Joseph Echols Lowery oral history interview conducted by Joseph Mosnier in Atlanta, Georgia, 2011-06-06.
JL: Well, Dr. King, of course, emerged in Montgomery, uh, leading that boycott. It was the first time that a city with fifty thousand black people had successfully and effectively, uh, implemented a boycott. Uh, [pause] their houses were bombed, uh, threats came, but Dr. King stuck to the nonviolent motif and, and, and led the people to accept nonviolence. Many of them accepted nonviolence because they had confidence in the leadership, not because they were convinced that nonviolence was necessarily the best way. Because I remember in Mobile, some of the ministers that worked with me used to tell me pointblank, “I’m not going on this march with you, because I’m not sure I can be nonviolent.” [20:00] I said, “Well, don’t go. If you can’t be nonviolent, don’t go, because you’ll bring harm to the Movement if you resort to violence. We have to - we have to take clean hands.”
And, uh, of course, Martin’s leadership was recognized. Uh, the Montgomery Boycott for over a year was effective, the first time in our history we’ve been able to sustain that kind of boycott for that long a period of time. So, he was heralded, uh, across the nation and then across the world, as a nonviolent leader. And, of course, his eloquence as a speaker, his personality as a minister and a pastor, was extremely effective, and, uh, he became the natural leader. And when we organized SCLC, it was natural that he was the first person who, who came to mind as, uh, as the president and went on to, uh, to give the kind of leadership that justified our confidence in him.
JM: In those early first few years, late ’50s, for SCLC, much of the day-to-day work through the late ’50s was carried by Ms. Ella Baker, and I wonder if you could reflect, share some recollections -
JL: Ella was, I guess, the first real executive director, fulltime executive director that we had. We had a fellow named M.E. Tilley, who came out of Baltimore, who had done an effective voter registration drive. But he didn’t last long and didn’t - and then, Ella Baker became the fulltime executive director. And, uh, I think history may have overlooked - she was the first woman to give that kind of executive leadership to the Civil Rights Movement and she was very effective.
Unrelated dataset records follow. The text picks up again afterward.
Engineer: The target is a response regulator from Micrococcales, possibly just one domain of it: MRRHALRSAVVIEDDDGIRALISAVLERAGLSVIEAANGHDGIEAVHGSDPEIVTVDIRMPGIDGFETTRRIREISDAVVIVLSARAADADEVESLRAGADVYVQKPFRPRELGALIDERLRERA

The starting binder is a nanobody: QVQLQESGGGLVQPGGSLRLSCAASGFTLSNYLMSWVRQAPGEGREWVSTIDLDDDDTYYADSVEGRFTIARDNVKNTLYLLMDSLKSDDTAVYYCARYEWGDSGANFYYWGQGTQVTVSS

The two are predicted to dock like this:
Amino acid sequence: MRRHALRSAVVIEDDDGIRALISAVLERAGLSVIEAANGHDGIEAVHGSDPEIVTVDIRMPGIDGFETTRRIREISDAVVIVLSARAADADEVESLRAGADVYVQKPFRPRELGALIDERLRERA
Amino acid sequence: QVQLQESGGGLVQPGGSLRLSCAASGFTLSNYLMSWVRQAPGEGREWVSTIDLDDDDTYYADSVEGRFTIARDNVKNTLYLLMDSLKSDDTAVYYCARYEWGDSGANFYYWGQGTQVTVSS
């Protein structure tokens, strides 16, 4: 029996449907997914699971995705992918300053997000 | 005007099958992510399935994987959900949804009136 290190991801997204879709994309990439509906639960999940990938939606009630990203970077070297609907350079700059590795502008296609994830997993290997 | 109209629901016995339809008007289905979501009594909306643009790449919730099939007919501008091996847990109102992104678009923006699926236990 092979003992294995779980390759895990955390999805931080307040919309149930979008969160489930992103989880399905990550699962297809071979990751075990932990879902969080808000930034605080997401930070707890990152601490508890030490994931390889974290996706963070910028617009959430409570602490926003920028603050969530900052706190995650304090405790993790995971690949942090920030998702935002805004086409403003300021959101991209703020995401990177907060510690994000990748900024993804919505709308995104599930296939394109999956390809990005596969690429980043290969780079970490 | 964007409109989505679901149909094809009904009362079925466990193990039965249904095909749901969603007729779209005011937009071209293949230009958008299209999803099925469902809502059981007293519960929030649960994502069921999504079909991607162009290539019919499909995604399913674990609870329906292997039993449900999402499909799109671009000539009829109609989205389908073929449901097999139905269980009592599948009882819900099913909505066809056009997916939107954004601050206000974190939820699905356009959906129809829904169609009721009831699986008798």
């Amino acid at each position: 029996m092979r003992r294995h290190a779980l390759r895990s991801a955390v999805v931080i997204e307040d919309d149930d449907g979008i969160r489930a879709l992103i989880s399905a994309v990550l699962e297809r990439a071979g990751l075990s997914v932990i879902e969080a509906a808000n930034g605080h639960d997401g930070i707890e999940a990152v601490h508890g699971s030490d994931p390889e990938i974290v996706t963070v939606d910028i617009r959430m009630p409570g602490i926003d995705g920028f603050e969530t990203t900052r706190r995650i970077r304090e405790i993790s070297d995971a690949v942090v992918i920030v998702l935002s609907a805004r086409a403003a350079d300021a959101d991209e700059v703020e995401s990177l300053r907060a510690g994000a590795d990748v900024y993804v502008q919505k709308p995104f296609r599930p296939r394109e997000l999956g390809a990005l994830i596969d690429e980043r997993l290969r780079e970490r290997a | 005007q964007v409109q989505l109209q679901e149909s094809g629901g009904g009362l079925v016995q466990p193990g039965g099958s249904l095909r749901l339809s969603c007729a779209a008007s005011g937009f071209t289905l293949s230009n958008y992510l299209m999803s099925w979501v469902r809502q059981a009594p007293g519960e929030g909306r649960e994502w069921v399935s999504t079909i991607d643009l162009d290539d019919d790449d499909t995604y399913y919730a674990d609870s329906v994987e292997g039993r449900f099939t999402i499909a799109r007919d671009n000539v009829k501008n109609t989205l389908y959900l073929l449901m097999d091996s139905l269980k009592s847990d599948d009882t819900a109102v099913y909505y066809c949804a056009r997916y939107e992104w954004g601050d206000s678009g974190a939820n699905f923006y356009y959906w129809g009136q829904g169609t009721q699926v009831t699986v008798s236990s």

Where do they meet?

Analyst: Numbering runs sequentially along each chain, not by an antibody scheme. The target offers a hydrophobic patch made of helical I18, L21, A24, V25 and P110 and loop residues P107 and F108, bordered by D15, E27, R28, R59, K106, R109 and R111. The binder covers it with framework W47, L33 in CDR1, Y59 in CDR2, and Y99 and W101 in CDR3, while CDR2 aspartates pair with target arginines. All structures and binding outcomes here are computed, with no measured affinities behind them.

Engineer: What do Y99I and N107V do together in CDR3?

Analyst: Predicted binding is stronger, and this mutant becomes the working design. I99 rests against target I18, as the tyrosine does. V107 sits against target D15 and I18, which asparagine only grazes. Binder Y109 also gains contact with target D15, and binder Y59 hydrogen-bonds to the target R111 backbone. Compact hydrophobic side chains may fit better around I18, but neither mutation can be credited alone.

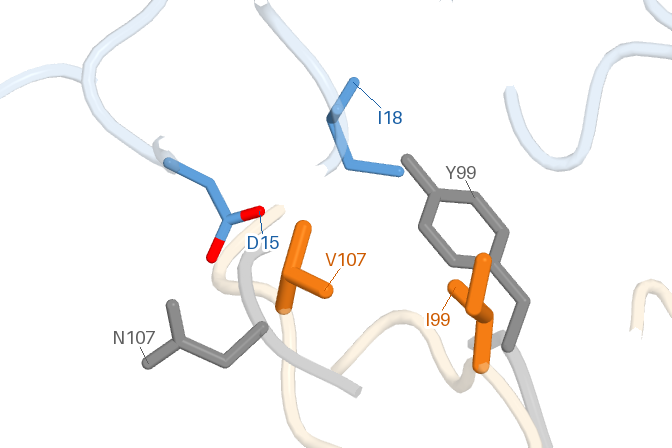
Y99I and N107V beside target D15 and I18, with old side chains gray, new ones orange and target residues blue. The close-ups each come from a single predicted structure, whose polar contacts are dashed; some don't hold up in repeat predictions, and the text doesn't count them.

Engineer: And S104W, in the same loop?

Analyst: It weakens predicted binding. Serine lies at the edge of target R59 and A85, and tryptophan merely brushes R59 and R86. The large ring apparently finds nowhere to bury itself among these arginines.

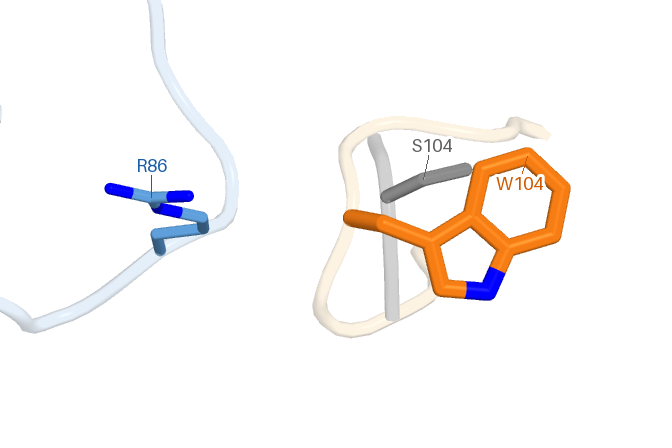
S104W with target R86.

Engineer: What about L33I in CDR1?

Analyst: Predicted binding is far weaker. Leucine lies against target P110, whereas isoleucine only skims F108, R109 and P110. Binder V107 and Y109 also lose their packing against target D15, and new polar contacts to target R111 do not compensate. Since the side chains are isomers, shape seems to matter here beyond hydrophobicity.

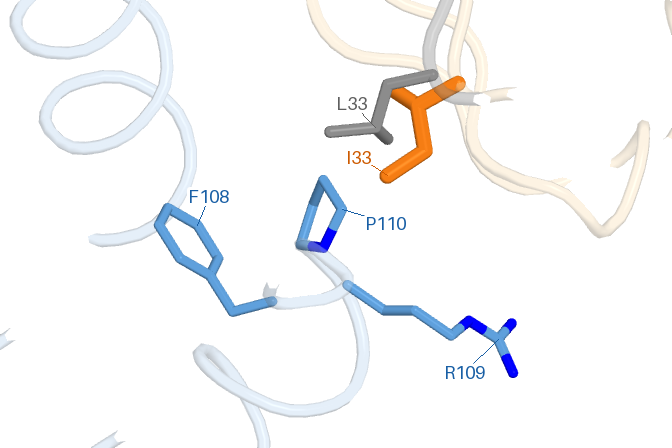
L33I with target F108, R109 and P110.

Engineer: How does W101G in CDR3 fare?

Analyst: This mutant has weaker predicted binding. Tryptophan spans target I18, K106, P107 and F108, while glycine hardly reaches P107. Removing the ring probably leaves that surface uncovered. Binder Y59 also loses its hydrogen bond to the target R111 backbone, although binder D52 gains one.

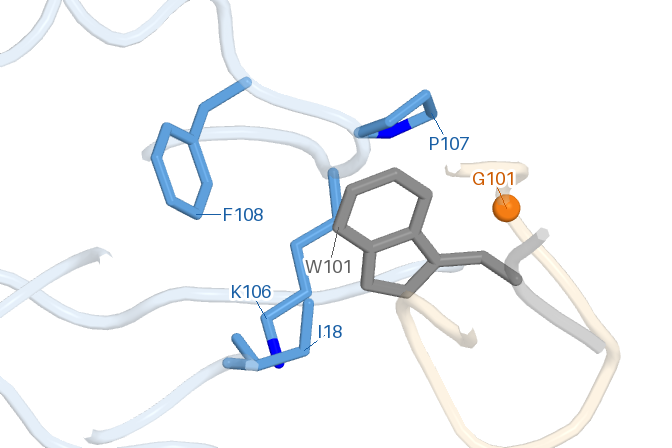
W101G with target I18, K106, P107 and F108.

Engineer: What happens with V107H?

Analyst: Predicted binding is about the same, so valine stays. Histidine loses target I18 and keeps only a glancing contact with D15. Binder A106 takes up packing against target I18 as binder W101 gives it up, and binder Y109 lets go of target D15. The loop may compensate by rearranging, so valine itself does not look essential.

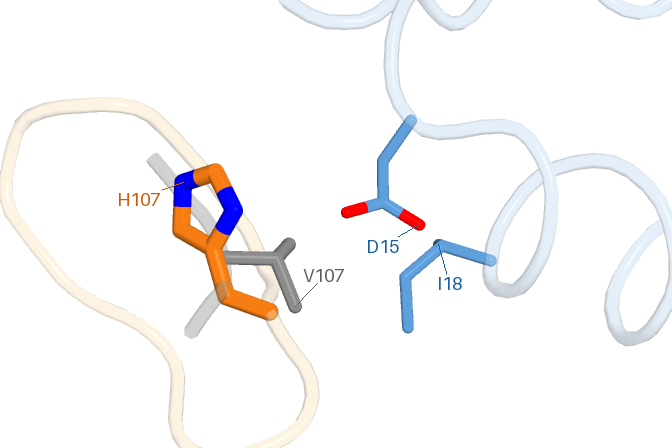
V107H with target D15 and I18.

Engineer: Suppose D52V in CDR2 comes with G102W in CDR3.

She, uh, didn’t get along very well with the preachers. Uh, I’m trying to remember what was at the bottom of that. I don’t remember. But, uh, she was a strong woman. And there may have been one or two, maybe, maybe, preachers who had some problems with strong women, like some of you fellows may still, in this time, have problems with strong women. But, uh, she did a good job. She was effective. And out of her leadership and inspiration, students, uh, were inspired and organized SNCC, uh, and they became this young wing of the nonviolent Civil Rights Movement.